1. Before each flip, there is a substantial weakening of the strength of the field. We've seen a few little dips lately, but nothing taking us anywhere near the ranges associated with a full flip.
2. I've become convinced that there is a significant problem with the way "due" is interpreted for things like this.
Recall our discussion in the Interesting Laws thread and how this touched on human heights which cluster closely around certain values, against river lengths which are distributed randomly, but seem to have more beginning with low first digits.
People with brains less awesome than Clodfobble's might like to read this
http://www.dichotomistic.com/hierarchies_fractals.html for preparation, especially the bits about power laws and scale free networks.

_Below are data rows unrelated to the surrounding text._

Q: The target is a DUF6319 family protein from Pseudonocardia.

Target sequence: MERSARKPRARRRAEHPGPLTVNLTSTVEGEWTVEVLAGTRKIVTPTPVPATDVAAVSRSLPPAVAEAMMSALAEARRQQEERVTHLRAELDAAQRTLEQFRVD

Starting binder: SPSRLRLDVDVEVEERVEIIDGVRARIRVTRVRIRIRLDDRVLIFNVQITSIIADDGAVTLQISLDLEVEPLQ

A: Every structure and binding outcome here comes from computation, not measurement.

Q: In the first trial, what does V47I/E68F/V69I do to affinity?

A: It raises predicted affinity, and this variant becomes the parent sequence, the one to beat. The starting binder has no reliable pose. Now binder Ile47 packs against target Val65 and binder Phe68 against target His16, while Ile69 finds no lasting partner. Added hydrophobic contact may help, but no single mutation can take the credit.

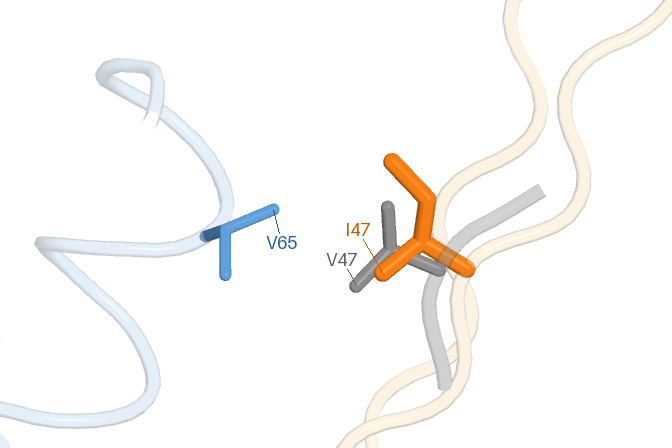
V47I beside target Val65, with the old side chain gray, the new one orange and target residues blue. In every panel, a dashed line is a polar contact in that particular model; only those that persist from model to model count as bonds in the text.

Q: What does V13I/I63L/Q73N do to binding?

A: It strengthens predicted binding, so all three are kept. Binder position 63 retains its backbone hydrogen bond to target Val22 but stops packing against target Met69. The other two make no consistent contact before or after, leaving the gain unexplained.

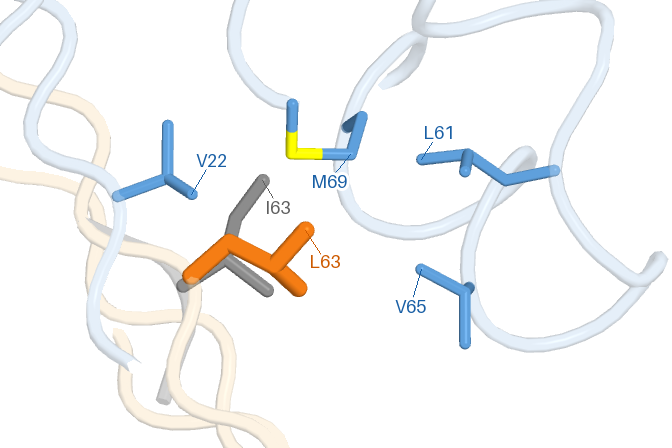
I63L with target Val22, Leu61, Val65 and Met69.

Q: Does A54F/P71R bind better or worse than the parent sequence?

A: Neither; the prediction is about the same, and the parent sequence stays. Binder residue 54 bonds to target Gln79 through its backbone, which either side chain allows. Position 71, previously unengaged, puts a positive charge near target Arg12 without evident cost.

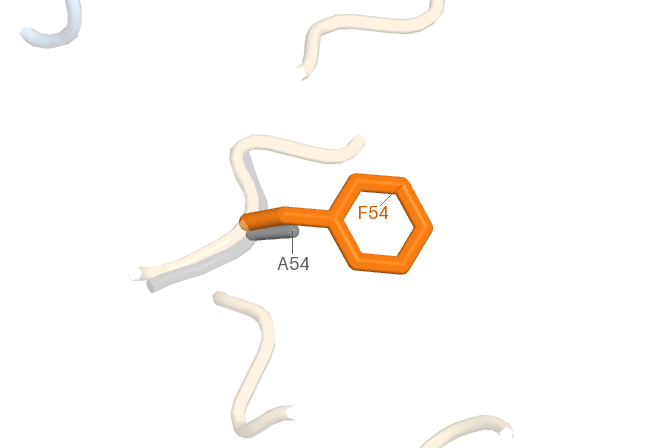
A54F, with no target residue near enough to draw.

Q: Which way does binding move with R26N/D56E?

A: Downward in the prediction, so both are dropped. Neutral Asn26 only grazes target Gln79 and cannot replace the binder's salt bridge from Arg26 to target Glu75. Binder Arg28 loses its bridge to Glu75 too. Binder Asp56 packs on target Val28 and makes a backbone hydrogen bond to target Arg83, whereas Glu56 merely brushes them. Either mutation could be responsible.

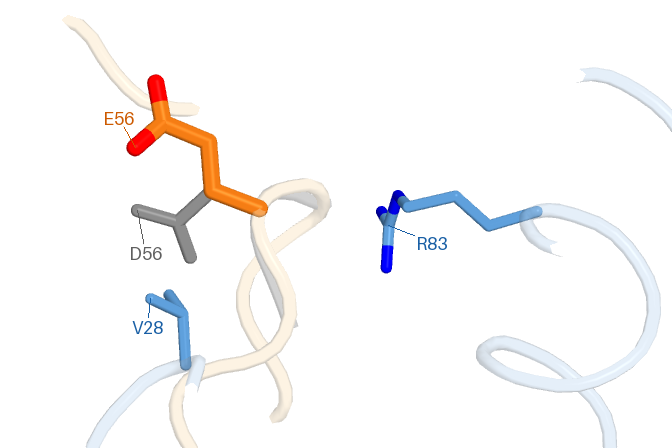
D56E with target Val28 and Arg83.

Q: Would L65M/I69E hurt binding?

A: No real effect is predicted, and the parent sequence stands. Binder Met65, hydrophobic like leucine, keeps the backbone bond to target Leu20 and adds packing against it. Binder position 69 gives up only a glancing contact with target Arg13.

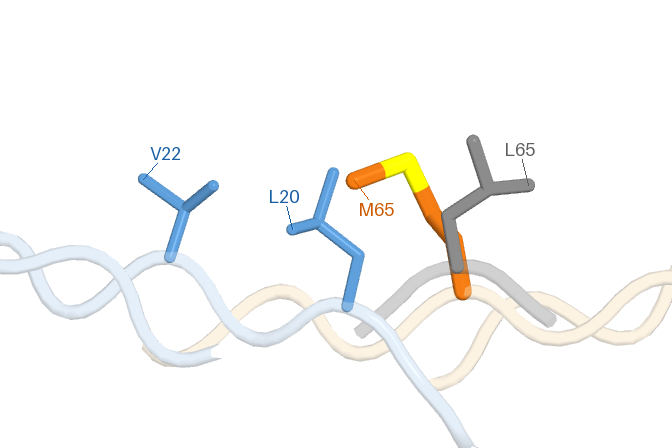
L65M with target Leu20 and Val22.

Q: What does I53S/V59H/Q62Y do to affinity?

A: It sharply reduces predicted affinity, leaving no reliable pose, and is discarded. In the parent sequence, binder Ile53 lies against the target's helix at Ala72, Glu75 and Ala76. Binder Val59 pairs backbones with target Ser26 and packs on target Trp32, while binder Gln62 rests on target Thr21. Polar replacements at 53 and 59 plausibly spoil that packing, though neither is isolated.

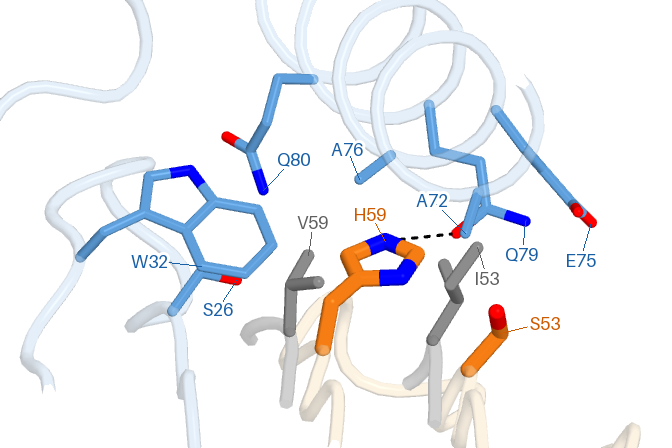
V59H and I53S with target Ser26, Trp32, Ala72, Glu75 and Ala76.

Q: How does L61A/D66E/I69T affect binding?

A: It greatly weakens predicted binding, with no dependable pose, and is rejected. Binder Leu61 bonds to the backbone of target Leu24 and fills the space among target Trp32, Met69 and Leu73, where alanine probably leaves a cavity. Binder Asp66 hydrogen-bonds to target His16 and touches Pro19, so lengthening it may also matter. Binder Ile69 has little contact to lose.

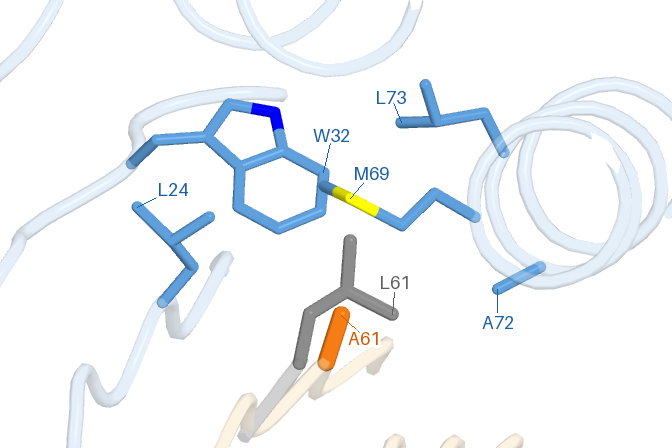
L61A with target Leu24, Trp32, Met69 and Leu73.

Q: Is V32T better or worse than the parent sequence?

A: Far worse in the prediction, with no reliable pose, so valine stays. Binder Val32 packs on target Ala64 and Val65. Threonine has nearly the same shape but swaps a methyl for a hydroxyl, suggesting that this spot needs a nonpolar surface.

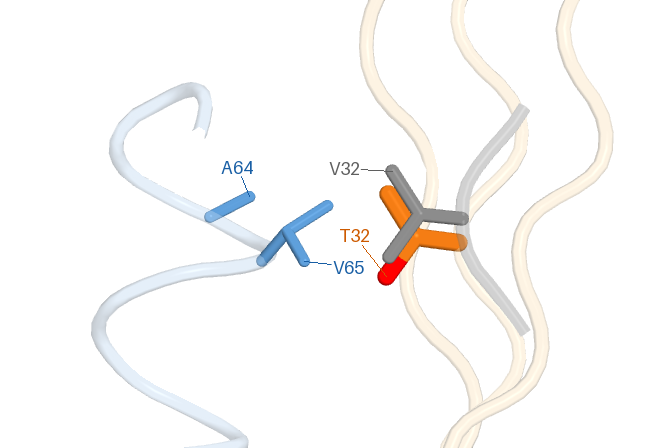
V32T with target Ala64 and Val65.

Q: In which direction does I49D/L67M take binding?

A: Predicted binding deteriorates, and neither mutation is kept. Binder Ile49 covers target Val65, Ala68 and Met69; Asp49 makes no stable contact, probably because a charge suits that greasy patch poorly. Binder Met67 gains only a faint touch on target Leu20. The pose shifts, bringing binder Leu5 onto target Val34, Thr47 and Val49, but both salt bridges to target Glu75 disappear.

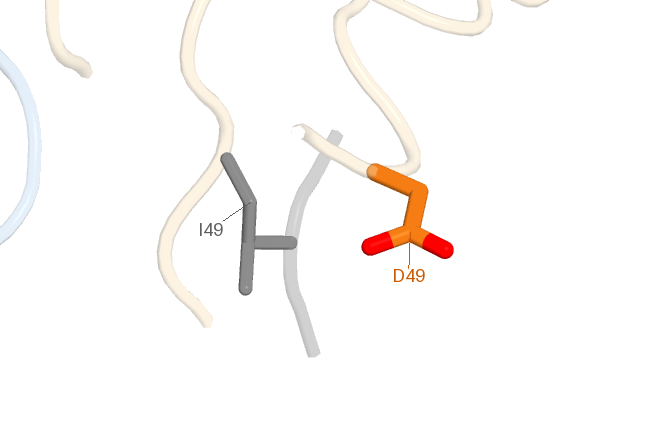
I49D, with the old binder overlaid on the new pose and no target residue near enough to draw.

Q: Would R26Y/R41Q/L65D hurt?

Human heights are not scale free. Imagine getting hundreds of people to lie down head to toe in a straight line. Walk along, and see how regularly you get to a head. About every 1.6 to 1.9 metres, you'll get one. In extreme cases you might range from 0.4 up to maybe 2.3. So once you leave one head the next one is "due" in about 1.7 metres. After 1.8 we're expecting it soon, after 1.9 it should be here really soon, and so on.
Earthquakes, magnetic flips, the lengths of interglacial periods and many other things follow power laws - they range randomly over many orders of magnitude in size and/or interval. You might get ten magnetic flips in a million years, then none for the next nine million. They'd happen at an "average" of one per million years, but after, say, five million years, they'd seem terribly overdue. They're not, really. It's just that average intervals do not work well with phenomena like these.
The current interglacial is a good example. There have been (I think) about 35 interglacial periods since the current ice-age began about 3 or 4 million years ago. The *average* duration of interglacials is about 10 or 11 thousand years, but they are NOT clustered around a bell curve like human heights. Some were only a few hundred years, some were 40 thousand or more. Trying to predict the end of the current interglacial by looking at simple averages like this, well, we're "overdue" for it to end already.
Same with earthquakes. There are LOTS of fault lines that are allegedly "overdue". Same with volcanoes. This is what originally made me suspect there was something wrong with the idea of "due".
Oh and also, if the magnetic field does flip, we're screwed and the only thing we could do is stock up on tinned food and a hand powered can opener!